Following complaints to AHPRA, two doctors have been referred to tribunals for alleged professional misconduct, and one dentist had conditions imposed on their registration, and one doctor received a formal caution. Further regulation and monitoring of predatory behaviour on the part of practitioners and third-party intermediaries is welcome, but more needs to be done to make sure women are not left to choose between poverty at retirement and addressing their healthcare needs now.
While the superannuation system was established as a financial safety net for retirement, it should not operate as a safety net for gaps in our public health system.
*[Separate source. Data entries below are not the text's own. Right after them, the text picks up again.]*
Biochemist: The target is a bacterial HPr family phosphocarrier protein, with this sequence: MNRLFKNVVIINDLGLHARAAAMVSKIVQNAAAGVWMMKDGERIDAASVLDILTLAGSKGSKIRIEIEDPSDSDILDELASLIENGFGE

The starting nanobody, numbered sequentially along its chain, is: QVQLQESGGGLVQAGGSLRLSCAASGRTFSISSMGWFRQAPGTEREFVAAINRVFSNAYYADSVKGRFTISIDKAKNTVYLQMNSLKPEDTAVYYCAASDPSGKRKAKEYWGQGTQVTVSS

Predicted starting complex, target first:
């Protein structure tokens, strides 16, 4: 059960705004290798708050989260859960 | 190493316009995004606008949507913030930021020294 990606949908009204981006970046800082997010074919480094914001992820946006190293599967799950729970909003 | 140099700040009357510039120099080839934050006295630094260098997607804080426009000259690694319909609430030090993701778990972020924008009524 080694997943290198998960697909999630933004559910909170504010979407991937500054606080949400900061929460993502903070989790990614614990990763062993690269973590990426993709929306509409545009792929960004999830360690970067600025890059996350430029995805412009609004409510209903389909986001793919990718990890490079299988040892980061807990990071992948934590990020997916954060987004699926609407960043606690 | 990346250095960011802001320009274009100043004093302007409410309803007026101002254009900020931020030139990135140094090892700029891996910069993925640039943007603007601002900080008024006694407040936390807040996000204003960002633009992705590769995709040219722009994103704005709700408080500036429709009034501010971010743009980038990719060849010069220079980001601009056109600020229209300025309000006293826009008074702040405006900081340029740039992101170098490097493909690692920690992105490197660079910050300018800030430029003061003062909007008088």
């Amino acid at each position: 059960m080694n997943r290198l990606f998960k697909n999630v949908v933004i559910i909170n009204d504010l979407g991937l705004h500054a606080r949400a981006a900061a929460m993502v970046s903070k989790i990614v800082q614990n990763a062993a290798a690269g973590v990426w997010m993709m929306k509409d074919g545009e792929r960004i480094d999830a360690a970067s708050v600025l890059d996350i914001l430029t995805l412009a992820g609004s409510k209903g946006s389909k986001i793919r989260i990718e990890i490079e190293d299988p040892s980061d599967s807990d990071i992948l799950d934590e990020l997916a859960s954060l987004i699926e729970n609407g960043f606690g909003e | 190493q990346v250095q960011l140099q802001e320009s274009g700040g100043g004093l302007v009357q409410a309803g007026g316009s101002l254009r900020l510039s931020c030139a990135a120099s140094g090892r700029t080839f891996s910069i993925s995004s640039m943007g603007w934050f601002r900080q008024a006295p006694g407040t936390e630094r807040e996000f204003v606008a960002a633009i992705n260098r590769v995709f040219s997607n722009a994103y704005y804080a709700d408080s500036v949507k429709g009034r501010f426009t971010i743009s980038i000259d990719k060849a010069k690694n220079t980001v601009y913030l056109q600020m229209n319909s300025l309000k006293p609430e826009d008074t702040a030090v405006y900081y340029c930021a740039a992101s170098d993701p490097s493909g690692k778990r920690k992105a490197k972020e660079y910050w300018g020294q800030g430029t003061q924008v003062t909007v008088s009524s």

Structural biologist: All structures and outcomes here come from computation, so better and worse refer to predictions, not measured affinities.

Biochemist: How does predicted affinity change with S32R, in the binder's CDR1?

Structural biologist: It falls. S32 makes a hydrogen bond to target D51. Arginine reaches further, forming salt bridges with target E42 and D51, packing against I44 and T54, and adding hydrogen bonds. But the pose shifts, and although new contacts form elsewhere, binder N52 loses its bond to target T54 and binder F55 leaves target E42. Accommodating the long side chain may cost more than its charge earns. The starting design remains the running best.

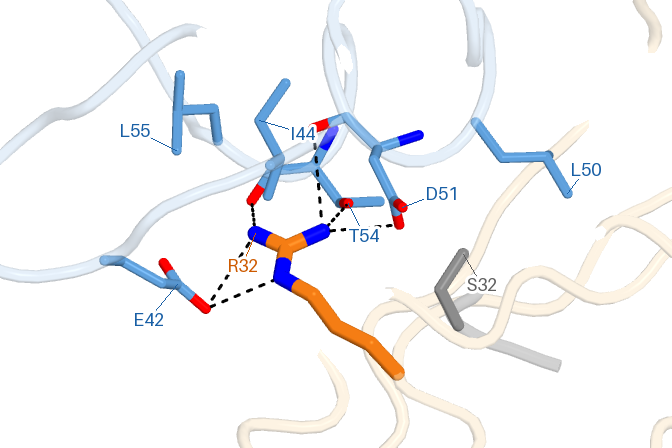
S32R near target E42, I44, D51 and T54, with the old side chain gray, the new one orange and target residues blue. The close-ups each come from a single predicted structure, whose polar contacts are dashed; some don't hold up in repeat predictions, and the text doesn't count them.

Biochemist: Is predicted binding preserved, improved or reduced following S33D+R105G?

In the last year, more than $816 million of superannuation assets were accessed prior to retirement to pay for dental care alone.
Women are already penalised across their working lives through lower wages, unpaid caring labour, insecure work, and interrupted careers. Encouraging or normalising early access to superannuation to cover health costs compounds that inequality, quietly shifting responsibility for underfunded public systems onto individuals least able to absorb the loss. The result is a transfer of risk from government to women, with lifelong consequences.
This is not a problem that can be fixed solely through tighter regulation of advertising or better enforcement of professional standards — although both are necessary. It requires governments to address the root cause: the ongoing exclusion of critical health services, including dental, from universal public provision. Until that happens, superannuation will continue to be used as a pressure valve for a health system that does not meet people’s needs, and women will continue to pay the price.
Dr Gemma Killen is the Executive Director of the Working with Women Alliance. The Working with Women Alliance is funded by the Commonwealth Office for Women to provide evidence based, intersectional advice and civil society expertise on gender equality and women’s safety.